The National Association of Manufacturers opposes the Trump mob that violently stormed inside the U.S. Capitol after the president spoke to them on January 6. Later that day, the NAM issued a press release, “Manufacturers Call on Armed Thugs to Cease Violence at Capitol.”

What does the NAM mean in terms of the classic formation of fascism in which big business supports imperialist, racist and sexist leaders such as Trump? I ask in terms of a Trump rioter shouting out inside the Capitol: “It’s our house.”

I agree with that. However, I disagree in the way the shouter intended, e.g., for white supremacy to reign. Think of Trump scapegoating racial minorities. Take his support for the Confederate monuments and other lethal symbols of black slavery.

Let us return to the U.S. Capitol on January 6 and before that eye-opening day, when white supremacists killed and were shot dead by police who shared a similar complexion. In ways big and small, the place is the corporate lobbyists’ house. I hold that corporate groups such as the NAM want to keep it that way.

To ensure such an order, consider the NAM, which has a history as a propaganda machine to sway public opinion that dates to 1913. In Alex Carey’s 1995 book Taking the Risk Out of Democracy: Corporate Propaganda versus Freedom and Liberty, he writes that the NAM fought popular democracy, e.g., self-rule, via “the mass dissemination of propaganda … for the purpose of influencing legislation by influencing public opinion.”

Currently, the NAM continues that anti-democracy project. Its federal campaign contributions to the two monopoly political parties are an example. We turn to The Center for Responsive Politics based in Washington DC.

The NAM spent $14.6 million on federal lobbying in the 2020 election cycle. At the top of the recipient list is President-elect Joe Biden.

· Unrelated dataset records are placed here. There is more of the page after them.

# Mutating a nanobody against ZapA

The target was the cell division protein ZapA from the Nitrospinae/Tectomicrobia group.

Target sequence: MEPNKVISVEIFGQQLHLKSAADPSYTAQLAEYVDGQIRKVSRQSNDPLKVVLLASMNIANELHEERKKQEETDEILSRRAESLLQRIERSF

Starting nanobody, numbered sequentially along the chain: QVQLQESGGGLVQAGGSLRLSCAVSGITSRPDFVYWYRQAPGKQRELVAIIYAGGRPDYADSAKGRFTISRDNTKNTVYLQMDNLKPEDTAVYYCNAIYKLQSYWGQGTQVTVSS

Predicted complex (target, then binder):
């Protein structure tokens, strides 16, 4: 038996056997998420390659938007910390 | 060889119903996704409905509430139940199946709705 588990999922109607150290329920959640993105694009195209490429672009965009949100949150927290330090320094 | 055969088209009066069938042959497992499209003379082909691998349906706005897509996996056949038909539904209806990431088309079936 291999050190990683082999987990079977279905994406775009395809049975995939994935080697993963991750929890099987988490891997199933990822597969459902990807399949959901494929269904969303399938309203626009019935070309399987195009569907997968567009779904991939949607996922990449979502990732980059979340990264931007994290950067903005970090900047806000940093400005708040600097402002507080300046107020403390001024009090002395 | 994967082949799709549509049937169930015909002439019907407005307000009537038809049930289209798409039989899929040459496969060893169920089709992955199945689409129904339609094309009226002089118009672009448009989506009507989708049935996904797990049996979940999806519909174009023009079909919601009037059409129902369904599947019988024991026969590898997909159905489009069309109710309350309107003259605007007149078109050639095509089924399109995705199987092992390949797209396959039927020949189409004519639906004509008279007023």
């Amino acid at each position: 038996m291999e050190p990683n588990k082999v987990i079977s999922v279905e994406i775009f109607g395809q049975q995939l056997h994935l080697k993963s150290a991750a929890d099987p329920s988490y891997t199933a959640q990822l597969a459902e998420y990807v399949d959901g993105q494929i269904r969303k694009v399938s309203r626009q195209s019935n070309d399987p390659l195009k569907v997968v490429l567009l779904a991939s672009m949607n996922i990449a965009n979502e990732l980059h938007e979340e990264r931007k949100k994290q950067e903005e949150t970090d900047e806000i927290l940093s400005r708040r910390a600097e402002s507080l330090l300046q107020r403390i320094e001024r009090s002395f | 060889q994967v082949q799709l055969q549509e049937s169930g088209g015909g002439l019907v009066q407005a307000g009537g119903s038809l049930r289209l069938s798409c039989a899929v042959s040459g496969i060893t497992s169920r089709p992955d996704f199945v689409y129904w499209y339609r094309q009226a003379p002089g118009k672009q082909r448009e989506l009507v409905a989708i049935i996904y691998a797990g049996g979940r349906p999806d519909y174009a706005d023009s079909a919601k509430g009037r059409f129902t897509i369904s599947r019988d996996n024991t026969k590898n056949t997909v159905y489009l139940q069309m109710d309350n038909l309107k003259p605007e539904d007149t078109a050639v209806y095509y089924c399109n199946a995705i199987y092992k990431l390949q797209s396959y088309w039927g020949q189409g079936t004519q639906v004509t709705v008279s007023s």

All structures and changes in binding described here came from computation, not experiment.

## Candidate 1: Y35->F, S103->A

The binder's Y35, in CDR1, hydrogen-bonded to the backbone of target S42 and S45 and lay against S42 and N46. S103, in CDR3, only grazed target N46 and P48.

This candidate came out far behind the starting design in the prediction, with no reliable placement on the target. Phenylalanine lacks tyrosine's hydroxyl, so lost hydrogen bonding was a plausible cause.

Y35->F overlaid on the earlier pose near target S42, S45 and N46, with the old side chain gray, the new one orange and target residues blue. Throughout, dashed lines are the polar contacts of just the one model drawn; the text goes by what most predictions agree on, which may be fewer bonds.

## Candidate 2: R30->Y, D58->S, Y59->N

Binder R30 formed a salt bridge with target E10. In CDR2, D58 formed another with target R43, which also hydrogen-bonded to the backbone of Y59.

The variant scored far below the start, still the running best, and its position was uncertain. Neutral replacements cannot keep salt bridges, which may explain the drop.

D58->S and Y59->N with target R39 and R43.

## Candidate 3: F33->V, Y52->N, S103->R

Following him are two GOP lawmakers from the upper house of Congress, Senators Cory Gardner of Colorado and Susan Collins of Massachusetts.

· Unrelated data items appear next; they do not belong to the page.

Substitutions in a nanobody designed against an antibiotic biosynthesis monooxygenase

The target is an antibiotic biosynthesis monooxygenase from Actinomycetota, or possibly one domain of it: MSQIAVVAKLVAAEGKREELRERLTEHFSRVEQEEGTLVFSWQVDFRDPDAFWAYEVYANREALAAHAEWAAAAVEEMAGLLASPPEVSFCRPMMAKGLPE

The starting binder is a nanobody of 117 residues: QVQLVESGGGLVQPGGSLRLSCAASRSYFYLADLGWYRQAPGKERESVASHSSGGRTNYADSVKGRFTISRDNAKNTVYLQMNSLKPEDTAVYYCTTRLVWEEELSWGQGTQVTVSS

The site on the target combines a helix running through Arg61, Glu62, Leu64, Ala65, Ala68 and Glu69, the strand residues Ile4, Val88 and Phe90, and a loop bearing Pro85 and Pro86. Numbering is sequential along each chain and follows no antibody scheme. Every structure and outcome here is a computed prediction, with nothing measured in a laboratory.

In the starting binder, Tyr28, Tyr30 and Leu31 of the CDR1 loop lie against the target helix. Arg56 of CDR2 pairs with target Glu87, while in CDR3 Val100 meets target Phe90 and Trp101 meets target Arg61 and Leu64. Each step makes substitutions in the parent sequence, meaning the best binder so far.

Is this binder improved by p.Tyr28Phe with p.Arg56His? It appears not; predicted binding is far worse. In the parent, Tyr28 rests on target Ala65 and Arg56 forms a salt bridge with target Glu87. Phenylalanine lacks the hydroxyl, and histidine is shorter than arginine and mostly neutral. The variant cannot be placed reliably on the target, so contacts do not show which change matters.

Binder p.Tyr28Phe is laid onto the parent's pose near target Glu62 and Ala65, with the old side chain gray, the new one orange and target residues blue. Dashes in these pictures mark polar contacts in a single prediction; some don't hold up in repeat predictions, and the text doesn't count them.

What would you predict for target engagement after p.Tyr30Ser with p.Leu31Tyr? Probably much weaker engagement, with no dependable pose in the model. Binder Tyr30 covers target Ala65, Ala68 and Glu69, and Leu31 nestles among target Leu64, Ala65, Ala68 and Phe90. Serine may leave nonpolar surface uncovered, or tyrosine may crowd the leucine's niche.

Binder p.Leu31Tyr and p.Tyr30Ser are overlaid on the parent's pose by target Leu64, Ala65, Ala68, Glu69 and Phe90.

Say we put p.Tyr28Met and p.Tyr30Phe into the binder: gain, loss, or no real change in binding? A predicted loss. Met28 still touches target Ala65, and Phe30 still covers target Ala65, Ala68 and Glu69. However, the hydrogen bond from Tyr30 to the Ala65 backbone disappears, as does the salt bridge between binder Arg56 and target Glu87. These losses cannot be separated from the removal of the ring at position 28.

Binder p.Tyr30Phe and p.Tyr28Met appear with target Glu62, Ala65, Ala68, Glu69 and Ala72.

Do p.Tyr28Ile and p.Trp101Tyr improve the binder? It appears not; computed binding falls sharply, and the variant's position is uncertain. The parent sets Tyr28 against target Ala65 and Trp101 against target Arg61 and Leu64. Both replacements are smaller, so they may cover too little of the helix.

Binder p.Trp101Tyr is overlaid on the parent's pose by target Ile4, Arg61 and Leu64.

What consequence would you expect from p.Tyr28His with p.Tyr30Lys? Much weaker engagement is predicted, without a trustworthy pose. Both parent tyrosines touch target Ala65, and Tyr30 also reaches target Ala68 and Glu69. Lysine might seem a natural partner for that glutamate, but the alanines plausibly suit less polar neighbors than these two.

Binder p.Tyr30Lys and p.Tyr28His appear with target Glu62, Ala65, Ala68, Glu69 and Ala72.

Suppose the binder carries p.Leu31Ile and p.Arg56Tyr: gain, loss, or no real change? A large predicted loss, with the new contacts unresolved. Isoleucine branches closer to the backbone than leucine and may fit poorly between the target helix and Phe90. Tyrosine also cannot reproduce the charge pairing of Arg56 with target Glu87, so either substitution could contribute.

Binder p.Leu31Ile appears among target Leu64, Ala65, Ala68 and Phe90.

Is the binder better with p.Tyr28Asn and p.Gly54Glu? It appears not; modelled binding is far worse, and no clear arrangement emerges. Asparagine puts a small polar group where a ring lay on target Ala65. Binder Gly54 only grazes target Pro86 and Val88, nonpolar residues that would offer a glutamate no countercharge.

Members of the small business and working class for or against Trump that disrupt the NAM’s corporate relations with Democratic and GOP lawmakers on Capitol Hill get in the way of the campaign donor-to-lawmaker status quo. I conclude that anti-corporate influence that disrupts its rule in the U.S. Capitol is the enemy.

Such social relations can be a bit hard to see. Recall that Trump, like the broken clock that tells good time twice a day, campaigned against corporate rule in part by bashing the North American Free Trade Agreement and other falsely named trade pacts that harm people and help investors. Recall that the NAFTA and more recent trade pacts such as the Trans Pacific Partnership have had broad bipartisan congressional support that extended to the Oval Office, e.g., ex-President Obama.

Activist, author and journalist Paul Street summed up how the rule of capital over citizens functions. He points to “The judicially sanctioned domination of American politics by the superior campaign finance weight of concentrated wealth (under two plutocratic Supreme Court decisions – Citizens United [2010] and Buckley v. Valeo [1976]). This “combines with numerous other mechanisms of ruling class domination (please see the chapter titled “How They Rule” in my 2014 book They Rule: The 1% v. Democracy) to further ensure that the policy preferences of the nation’s working-class majority are regularly trumped by those of the wealthy Few.”

As I see it, the NAM favors corporate democracy, the status quo. Its hold on the two monopoly political parties is a symptom of that reign of capital over citizens. Movements for justice and peace in and out of the workplace face corporate democracy in the fight for sovereignty.